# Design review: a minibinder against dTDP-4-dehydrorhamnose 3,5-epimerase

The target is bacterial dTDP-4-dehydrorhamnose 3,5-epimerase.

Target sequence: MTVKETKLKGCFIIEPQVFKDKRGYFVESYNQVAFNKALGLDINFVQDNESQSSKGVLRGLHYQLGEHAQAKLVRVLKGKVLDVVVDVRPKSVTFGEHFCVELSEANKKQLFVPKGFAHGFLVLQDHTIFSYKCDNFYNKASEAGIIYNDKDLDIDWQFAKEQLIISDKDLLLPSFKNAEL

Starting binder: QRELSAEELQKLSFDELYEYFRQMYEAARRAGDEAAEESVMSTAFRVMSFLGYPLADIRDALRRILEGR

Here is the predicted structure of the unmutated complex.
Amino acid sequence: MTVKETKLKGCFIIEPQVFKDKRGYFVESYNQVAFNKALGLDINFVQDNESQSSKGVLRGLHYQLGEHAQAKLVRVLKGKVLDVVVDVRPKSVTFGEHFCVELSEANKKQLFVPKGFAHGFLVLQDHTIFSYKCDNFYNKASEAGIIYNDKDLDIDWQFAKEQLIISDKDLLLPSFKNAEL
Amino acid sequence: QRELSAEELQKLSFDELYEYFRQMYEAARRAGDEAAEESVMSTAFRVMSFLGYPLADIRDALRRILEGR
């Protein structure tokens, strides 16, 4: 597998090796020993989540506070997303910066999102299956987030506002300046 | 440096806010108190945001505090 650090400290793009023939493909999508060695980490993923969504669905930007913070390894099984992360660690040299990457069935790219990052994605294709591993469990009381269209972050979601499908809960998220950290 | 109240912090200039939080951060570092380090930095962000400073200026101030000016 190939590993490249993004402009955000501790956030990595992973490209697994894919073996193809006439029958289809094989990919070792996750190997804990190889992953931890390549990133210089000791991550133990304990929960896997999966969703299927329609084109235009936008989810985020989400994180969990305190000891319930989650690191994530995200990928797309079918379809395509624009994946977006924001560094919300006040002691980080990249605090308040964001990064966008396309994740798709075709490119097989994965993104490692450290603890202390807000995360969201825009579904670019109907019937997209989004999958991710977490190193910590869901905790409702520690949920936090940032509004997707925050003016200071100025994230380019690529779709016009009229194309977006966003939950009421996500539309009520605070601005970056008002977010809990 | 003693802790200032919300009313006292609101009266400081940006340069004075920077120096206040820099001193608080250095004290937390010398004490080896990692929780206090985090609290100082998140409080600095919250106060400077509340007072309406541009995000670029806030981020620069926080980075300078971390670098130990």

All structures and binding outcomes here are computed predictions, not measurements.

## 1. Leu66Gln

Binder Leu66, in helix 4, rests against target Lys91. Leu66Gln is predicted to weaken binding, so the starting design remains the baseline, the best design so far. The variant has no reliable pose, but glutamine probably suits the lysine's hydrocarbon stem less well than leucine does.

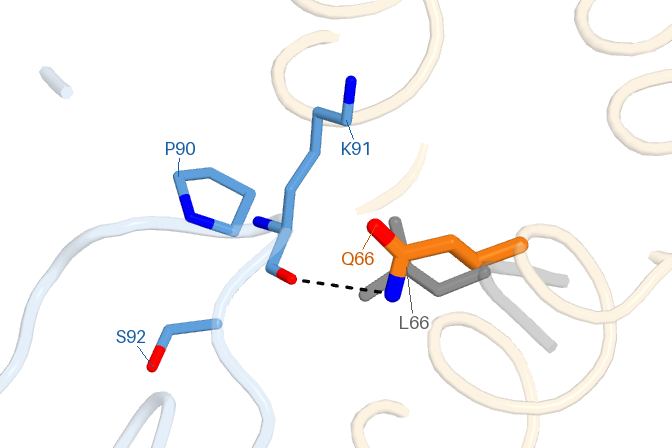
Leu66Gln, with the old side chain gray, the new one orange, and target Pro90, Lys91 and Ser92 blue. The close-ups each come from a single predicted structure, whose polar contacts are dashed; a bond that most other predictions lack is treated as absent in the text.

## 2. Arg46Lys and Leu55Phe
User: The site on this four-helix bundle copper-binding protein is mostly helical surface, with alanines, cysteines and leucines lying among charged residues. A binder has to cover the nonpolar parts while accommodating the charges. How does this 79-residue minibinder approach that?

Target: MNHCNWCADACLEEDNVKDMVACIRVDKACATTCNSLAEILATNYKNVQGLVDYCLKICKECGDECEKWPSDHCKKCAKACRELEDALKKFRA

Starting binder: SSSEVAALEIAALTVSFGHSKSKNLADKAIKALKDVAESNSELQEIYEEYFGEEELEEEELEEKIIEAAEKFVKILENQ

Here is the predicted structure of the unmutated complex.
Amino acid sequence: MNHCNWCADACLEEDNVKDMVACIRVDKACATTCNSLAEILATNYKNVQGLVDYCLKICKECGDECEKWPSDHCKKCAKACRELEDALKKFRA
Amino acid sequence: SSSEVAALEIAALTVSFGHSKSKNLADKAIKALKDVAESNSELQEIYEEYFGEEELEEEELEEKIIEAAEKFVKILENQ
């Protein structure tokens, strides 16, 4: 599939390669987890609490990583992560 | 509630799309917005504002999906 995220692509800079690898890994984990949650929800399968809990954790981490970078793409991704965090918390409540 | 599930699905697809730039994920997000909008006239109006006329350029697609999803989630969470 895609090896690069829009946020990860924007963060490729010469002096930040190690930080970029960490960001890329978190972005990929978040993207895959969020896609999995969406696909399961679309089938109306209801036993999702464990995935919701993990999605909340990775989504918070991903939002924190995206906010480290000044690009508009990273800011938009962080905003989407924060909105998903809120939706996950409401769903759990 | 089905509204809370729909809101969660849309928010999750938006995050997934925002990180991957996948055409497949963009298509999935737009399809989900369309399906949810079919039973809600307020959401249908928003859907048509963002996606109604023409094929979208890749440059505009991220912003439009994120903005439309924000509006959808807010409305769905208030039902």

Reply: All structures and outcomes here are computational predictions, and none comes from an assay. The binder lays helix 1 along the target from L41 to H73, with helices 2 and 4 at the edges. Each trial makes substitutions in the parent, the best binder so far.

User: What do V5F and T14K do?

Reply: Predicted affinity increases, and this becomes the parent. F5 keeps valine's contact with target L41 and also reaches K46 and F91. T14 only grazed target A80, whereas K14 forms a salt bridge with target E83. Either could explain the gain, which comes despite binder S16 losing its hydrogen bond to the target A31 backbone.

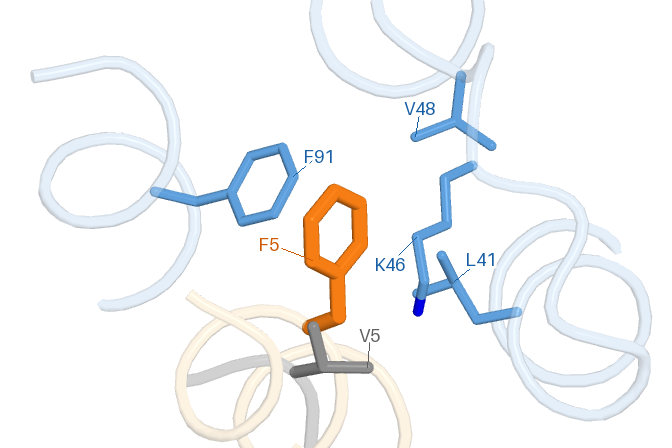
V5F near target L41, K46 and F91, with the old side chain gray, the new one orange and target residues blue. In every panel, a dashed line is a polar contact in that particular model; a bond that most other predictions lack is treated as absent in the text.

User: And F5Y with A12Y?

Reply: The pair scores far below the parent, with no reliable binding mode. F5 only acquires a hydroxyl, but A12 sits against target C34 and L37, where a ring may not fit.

▶ _WHAT YOU SHOULD DO_
Please go through the data above and copy each line that has the word "MNHCNWCADACLEEDNVKDMVACIRVDKACATTCNSLAEILATNYKNVQGLVDYCLKICKECGDECEKWPSDHCKKCAKACRELEDALKKFRA".

▶ _TASK RESULT_
Target: MNHCNWCADACLEEDNVKDMVACIRVDKACATTCNSLAEILATNYKNVQGLVDYCLKICKECGDECEKWPSDHCKKCAKACRELEDALKKFRA
Amino acid sequence: MNHCNWCADACLEEDNVKDMVACIRVDKACATTCNSLAEILATNYKNVQGLVDYCLKICKECGDECEKWPSDHCKKCAKACRELEDALKKFRA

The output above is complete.